If up_to_commutation
is true
, the iterator will not return an expression that only differs from a previous one by a swap of two adjacent commuting simple reflections.
The type of the iterator and the order of the elements are considered implementation details and should not be relied upon.
Examples
julia> W = weyl_group(:A, 3);
julia> x = W([1,2,3,1]);
julia> collect(reduced_expressions(x))
3-element Vector{Vector{UInt8}}:
[0x01, 0x02, 0x01, 0x03]
[0x01, 0x02, 0x03, 0x01]
[0x02, 0x01, 0x02, 0x03]
julia> collect(reduced_expressions(x; up_to_commutation=true))

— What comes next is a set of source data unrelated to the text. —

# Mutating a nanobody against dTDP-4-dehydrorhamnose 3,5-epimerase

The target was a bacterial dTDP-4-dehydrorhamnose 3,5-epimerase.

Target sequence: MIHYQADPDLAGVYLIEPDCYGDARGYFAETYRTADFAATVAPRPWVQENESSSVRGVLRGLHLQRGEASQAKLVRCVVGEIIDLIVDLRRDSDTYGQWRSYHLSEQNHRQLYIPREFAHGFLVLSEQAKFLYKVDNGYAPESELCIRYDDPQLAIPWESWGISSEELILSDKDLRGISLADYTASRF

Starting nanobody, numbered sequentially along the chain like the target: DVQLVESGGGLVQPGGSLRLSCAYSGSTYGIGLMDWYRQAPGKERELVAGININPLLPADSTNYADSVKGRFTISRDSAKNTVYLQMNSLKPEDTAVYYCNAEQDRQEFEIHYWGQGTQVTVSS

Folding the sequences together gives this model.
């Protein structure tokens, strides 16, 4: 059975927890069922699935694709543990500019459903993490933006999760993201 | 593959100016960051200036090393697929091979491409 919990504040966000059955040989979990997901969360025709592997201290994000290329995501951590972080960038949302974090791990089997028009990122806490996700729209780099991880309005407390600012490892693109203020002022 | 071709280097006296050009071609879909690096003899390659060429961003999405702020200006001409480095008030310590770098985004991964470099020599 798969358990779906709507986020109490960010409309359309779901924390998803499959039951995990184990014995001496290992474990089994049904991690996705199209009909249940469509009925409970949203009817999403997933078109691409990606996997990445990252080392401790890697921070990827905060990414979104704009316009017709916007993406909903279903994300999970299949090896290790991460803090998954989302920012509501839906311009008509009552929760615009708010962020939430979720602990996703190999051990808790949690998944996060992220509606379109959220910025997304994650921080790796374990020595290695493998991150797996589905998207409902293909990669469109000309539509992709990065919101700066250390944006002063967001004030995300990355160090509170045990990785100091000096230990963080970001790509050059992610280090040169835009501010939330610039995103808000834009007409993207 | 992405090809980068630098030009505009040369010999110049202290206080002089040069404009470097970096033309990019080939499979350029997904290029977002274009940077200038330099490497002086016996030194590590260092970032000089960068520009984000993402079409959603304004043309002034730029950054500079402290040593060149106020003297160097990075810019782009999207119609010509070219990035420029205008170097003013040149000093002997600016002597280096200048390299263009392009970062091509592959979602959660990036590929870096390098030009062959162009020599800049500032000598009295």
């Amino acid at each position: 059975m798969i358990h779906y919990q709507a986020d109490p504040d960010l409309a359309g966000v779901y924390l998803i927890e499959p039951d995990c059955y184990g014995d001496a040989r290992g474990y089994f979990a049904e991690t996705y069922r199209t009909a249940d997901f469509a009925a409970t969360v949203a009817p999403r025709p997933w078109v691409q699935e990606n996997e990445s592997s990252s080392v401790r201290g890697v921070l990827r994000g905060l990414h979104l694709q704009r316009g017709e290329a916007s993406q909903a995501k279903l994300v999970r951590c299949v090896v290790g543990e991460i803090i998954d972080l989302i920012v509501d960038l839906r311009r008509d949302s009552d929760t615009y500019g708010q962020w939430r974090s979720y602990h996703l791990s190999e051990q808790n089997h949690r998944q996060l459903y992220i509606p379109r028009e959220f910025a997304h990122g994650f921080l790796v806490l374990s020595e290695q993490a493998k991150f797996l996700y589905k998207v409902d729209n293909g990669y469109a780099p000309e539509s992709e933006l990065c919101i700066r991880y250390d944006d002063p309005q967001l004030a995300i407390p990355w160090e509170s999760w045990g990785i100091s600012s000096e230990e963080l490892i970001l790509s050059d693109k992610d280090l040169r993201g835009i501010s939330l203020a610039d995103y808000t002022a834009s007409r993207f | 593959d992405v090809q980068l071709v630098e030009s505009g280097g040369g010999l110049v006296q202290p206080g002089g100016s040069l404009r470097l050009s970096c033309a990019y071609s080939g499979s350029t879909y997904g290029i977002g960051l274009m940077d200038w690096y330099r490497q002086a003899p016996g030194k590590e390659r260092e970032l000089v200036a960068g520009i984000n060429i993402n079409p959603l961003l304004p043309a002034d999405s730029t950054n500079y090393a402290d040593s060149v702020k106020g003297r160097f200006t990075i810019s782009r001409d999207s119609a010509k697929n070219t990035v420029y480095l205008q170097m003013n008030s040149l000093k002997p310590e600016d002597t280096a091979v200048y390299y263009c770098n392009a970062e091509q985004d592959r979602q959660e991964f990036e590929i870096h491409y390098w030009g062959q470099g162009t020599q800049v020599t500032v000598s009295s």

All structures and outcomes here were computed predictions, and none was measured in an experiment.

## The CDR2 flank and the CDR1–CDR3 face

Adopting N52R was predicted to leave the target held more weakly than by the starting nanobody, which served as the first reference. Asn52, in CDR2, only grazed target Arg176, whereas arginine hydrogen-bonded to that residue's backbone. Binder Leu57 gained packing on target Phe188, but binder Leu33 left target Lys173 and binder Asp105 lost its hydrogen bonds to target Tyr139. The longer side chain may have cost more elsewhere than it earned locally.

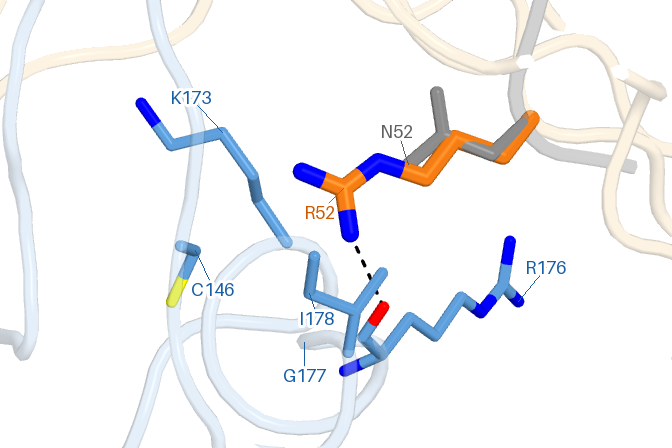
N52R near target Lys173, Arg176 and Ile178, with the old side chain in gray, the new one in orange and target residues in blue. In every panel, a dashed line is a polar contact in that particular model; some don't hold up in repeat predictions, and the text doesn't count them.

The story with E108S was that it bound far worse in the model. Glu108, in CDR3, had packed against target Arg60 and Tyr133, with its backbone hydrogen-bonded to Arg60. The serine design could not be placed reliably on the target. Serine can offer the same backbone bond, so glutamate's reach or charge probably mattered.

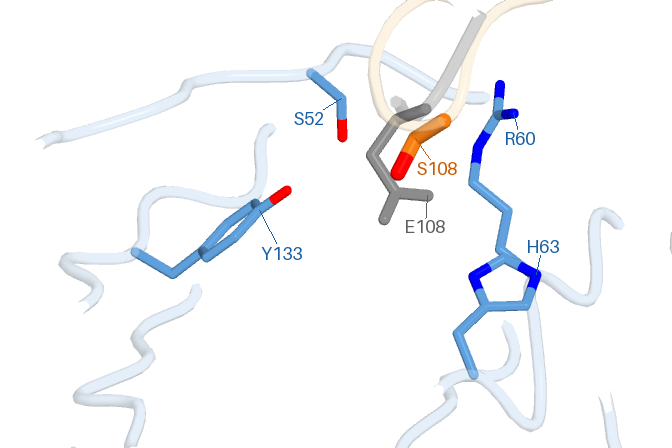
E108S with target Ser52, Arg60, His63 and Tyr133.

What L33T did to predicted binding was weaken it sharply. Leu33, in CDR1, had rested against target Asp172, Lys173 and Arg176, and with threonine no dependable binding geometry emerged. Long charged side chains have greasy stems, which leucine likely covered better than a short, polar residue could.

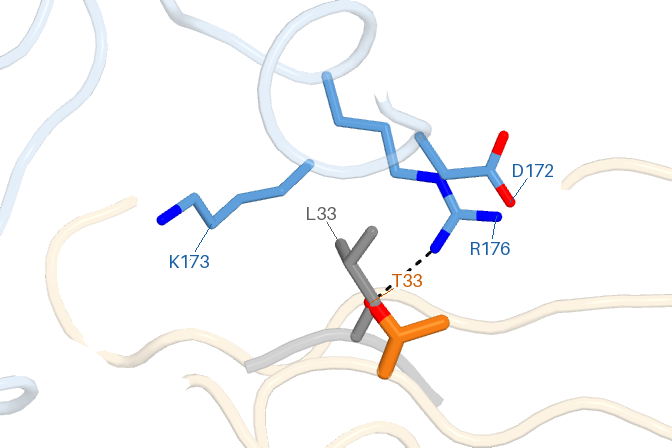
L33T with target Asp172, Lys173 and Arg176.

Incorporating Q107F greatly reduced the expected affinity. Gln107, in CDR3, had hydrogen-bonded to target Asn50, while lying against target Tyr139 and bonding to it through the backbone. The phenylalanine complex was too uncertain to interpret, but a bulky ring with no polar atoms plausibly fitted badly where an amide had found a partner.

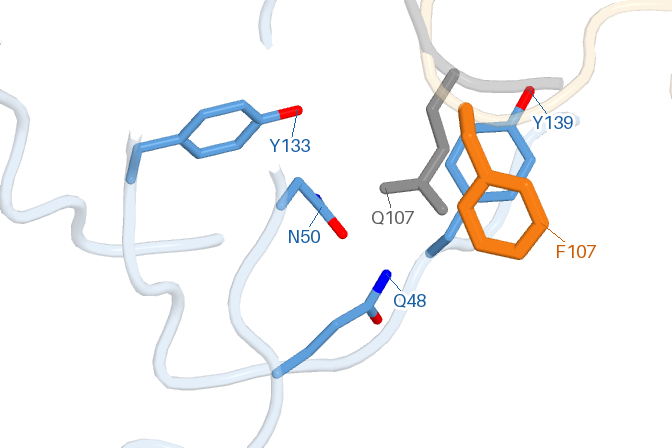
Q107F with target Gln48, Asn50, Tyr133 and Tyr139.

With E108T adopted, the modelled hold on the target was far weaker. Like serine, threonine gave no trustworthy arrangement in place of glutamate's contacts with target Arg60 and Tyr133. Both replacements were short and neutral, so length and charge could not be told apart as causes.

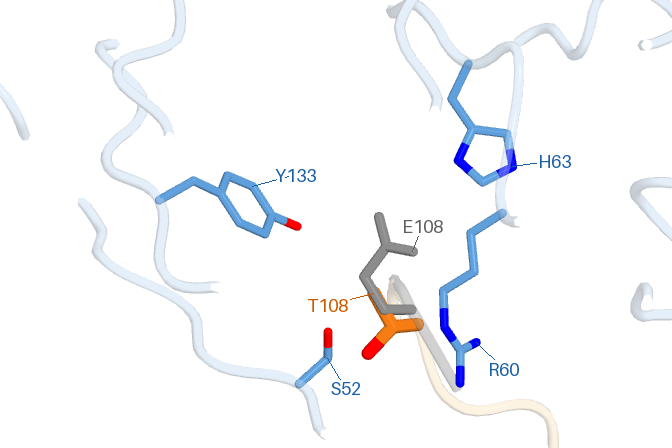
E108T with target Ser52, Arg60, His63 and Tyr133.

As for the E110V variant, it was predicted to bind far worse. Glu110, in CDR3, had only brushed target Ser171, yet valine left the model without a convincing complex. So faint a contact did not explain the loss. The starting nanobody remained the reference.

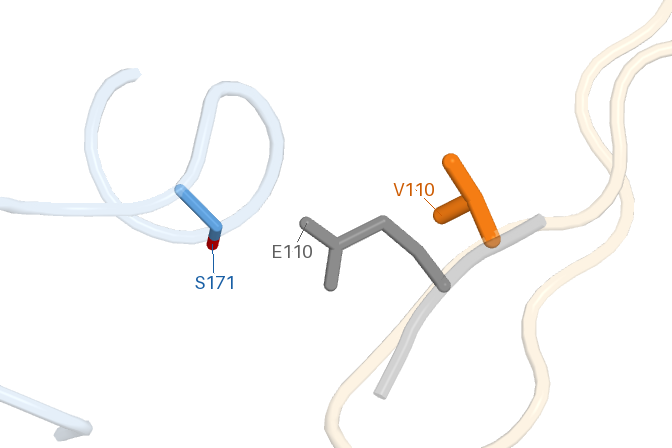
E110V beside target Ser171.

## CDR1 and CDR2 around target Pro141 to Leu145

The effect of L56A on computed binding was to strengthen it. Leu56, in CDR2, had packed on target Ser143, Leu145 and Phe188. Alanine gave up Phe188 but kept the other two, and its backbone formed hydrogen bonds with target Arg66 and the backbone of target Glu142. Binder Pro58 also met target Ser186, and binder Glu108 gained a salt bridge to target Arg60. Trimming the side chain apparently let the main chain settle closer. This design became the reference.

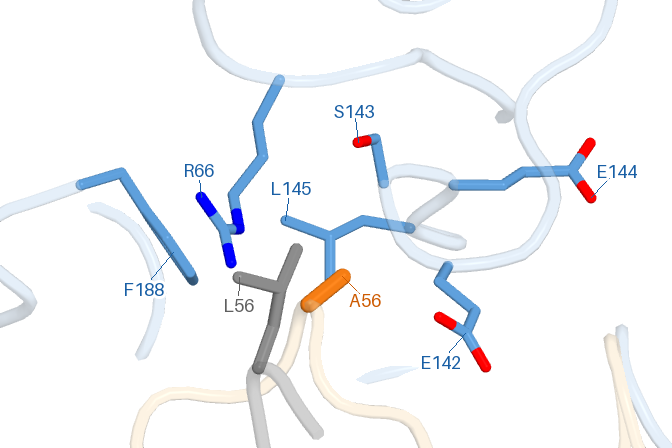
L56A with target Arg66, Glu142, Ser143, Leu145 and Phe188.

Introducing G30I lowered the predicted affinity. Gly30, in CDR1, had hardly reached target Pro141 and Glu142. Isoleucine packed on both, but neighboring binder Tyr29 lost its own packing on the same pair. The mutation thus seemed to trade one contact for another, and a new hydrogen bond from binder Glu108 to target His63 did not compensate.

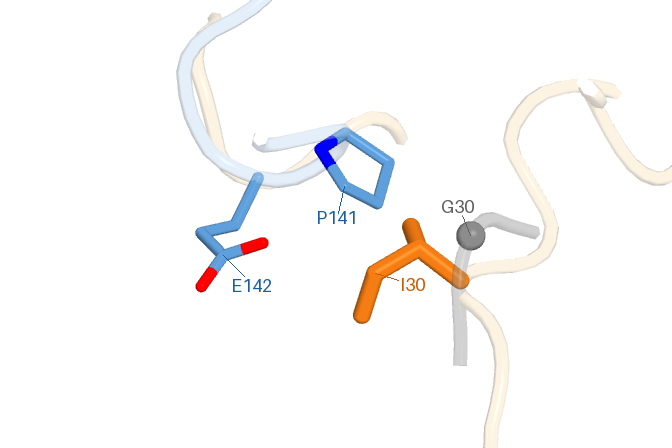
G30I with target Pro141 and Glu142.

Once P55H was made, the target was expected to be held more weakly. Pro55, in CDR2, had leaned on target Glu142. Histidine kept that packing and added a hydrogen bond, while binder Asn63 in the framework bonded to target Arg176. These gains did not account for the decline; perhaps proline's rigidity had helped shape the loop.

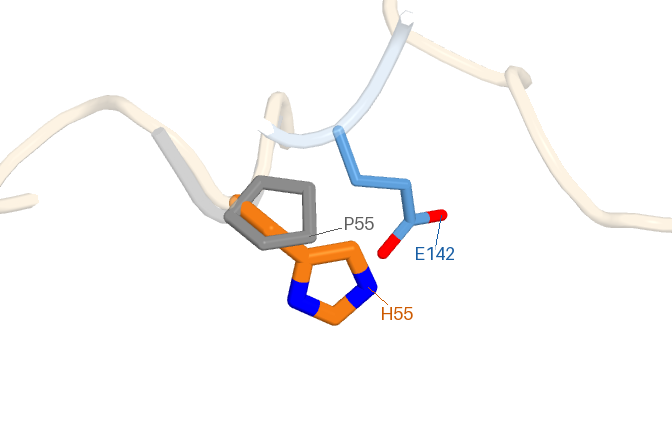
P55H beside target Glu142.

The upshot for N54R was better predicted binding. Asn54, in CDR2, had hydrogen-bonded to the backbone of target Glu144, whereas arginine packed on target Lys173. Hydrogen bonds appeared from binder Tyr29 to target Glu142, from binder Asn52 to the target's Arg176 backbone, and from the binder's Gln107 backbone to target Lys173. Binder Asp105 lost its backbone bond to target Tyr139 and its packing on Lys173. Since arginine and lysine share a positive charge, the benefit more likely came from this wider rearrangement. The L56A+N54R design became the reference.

2-element Vector{Vector{UInt8}}:
[0x01, 0x02, 0x01, 0x03]
[0x02, 0x01, 0x02, 0x03]
The second expression of the first iterator is not contained in the second iterator because it only differs from the first expression by a swap of two the two commuting simple reflections s1
and s3
.
Action on roots and weights
*
— Method*(r::RootSpaceElem, x::WeylGroupElem) -> RootSpaceElem
*(w::WeightLatticeElem, x::WeylGroupElem) -> WeightLatticeElem
Return the result of acting with x
from the right on r
or w
.
See also: *(::WeylGroupElem, ::Union{RootSpaceElem,WeightLatticeElem})
.
Orbits
weyl_orbit
— Methodweyl_orbit(wt::WeightLatticeElem)
Return an iterator over the Weyl group orbit at the weight wt
.
The type of the iterator and the order of the elements are considered implementation details and should not be relied upon.
This function currently only supports finite Weyl groups.